DAZN’s “RedZone-Like” MLB Show a “Complete Dud”, Makes Similar NBA/NHL Programming Unlikely
Sports by Brooks and Front Office Sports reported that DAZN is interested in producing live NBA and NHL whiparound shows (think: NFL RedZone) as they’ve done with MLB, but sources tell JohnWallStreet that “ChangeUp has been a complete dud.
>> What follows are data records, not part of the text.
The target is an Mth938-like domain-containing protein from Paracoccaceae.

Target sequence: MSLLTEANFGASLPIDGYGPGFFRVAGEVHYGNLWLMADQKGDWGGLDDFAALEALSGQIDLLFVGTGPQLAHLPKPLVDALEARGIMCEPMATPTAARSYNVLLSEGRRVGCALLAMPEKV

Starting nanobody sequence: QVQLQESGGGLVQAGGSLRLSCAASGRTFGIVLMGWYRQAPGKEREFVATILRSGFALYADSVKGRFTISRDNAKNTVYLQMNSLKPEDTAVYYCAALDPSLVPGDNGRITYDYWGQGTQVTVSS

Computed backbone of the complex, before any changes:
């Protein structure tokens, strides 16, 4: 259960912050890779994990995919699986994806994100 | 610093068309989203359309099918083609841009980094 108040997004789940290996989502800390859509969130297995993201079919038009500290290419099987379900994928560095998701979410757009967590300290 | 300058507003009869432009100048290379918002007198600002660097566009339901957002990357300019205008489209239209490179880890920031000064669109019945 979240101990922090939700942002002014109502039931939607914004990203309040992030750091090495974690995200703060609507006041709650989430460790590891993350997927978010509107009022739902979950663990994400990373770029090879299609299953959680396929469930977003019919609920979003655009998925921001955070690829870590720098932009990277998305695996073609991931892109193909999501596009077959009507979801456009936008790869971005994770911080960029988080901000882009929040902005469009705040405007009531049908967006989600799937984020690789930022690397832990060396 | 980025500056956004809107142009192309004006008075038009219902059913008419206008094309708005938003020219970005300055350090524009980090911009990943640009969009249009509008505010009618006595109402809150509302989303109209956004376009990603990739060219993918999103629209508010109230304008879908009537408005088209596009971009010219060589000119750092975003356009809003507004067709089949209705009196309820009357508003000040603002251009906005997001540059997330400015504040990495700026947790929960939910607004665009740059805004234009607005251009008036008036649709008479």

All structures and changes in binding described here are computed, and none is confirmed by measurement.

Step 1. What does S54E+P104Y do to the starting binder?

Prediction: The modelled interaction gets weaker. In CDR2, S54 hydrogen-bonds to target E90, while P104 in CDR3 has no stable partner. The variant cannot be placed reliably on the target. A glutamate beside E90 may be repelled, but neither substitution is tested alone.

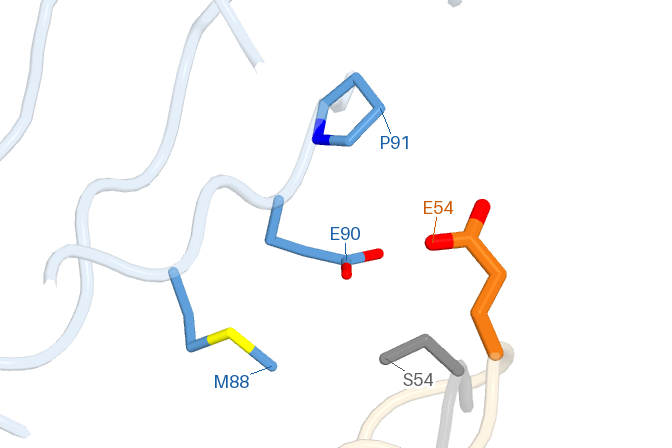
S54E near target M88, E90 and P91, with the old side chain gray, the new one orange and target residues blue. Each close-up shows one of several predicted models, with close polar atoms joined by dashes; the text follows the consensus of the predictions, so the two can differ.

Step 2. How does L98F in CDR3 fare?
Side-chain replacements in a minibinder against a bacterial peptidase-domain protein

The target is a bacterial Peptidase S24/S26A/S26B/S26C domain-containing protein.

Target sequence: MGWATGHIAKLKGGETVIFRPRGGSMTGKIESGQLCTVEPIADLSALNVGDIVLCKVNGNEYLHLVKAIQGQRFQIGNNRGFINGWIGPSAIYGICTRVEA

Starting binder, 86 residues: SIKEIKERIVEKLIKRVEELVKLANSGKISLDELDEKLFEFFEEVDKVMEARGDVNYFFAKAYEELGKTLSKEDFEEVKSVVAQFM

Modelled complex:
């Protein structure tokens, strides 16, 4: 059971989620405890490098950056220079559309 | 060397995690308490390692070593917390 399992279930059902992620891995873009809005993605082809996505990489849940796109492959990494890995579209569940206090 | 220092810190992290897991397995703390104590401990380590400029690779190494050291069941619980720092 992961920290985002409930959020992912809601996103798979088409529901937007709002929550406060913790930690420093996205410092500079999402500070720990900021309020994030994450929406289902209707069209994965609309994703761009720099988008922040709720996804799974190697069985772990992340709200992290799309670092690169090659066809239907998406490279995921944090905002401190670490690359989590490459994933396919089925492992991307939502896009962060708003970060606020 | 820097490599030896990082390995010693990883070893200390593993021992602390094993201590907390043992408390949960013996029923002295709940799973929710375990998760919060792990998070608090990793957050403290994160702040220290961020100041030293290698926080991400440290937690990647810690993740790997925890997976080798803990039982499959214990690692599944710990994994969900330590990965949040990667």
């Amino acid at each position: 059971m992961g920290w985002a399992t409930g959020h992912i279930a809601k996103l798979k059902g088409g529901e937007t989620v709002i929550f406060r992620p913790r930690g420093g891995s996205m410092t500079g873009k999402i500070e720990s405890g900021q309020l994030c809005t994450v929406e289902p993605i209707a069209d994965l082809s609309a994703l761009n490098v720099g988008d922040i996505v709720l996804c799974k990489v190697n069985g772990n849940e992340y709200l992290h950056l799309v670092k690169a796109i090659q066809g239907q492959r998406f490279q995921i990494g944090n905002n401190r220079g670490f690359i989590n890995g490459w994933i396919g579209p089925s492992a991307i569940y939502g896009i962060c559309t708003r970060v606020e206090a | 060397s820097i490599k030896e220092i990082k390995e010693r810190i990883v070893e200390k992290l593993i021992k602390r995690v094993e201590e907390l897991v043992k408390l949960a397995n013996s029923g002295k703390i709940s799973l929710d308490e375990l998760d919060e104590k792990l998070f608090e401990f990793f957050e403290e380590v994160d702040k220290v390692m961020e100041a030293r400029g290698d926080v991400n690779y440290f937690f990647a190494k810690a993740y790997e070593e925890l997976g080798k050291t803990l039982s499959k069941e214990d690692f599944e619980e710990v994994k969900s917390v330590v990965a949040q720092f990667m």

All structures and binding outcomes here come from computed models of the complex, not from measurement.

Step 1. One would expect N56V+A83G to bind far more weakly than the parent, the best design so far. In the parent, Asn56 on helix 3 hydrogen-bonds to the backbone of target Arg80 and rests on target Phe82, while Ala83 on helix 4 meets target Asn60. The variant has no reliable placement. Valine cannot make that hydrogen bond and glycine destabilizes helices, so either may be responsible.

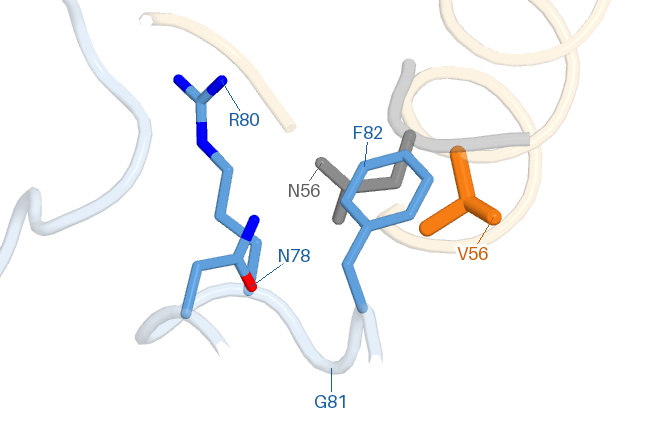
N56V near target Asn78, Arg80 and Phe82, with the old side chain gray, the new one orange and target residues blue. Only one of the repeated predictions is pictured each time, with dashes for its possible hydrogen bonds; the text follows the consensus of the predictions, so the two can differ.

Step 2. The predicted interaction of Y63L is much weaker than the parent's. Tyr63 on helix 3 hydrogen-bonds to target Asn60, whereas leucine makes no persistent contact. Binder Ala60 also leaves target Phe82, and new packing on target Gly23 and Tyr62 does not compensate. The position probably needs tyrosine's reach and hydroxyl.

While the show is well produced, it simply hasn’t driven new subs as hoped.” The decision to invest in ChangeUp – “a particularly costly way of getting into business with the league” – was said to be “mainly [executive chairman John] Skipper’s”, so we’ve heard that “there’s now a sense of vindication within the building among those who had opposed it.” The perception exists that with NBA and NHL whiparound shows bound to experience a similar fate, “unless John is making decisions unilaterally, DAZN won’t be making the same mistake again.”
Reports of On Location Experiences Sale Premature
Back in early April, it was reported that Endeavor was closing in on a deal to acquire the 80% of On Location Experiences – not owned by the NFL – for between $650 million and $700 million. It’s now clear that those reports were premature. While it’s true that Endeavor expressed interest in the high-end hospitality firm, OLE “never initiated a sales process or pursued a banker; a deal was never imminent.” Sources with knowledge of negotiations tell JohnWallStreet “those earlier reports failed to see the big picture. Sure [majority owners] RedBird Capital and Bruin Sports Capital would sell (the company has done particularly well), but Endeavor’s priority has been their IPO – or lack thereof. To make an acquisition in the middle of that process, to add debt to a balance sheet that is already highly leveraged, would only complicate things. Discussions are ongoing, but nothing is imminent.”
Boxing Bubble Will Eventually Burst
Rumblings that the sport of boxing is sitting on a bubble are getting louder. Sources close to ESPN+ tell JohnWallStreet that while the OTT service “has been able to attribute subscriber growth to the company’s investment in the UFC, boxing has not delivered.” DAZN and Showtime have also posted underwhelming viewership figures for recent high-profile fights leading one boxing insider to say, “I don’t see boxing as this thriving sport. I don’t see a lot of sponsorship. There’s not millions of people watching. I see media companies spending crazy amounts of money hoping to use the sport as a building block for their SVOD products. That’s a bubble that will eventually burst.”
RPM Sale Seems Inevitable
Richard Petty Motorsports – one of NASCAR’s preeminent franchises – is in need of a revamp. Sources tell JohnWallStreet that despite the team’s claim that it’s running $5 million – $7 million short this season, “the figure is probably closer to $10 million – $12 million.” RPM’s problems began with the rise of ride sharing apps like Uber and Lyft, which severely challenged team owner Andy Murstein’s core business (he’s the president of Medallion Financial Corporation – MFIN – and the company’s largest shareholder). With MFIN shares down -47% (to $6.13) over the last 5 years, Murstein has cut back on team spending. As a result, the #43 car “runs way in the back of the pack (currently sitting 28th in the standings) and they’re unable to sign marquee sponsors because no one wants to invest in a team that has an owner cutting corners on head count.” The Petty team needs a proper owner and NASCAR needs RPM to be competitive. One NASCAR insider suggested “a sale would seem inevitable.”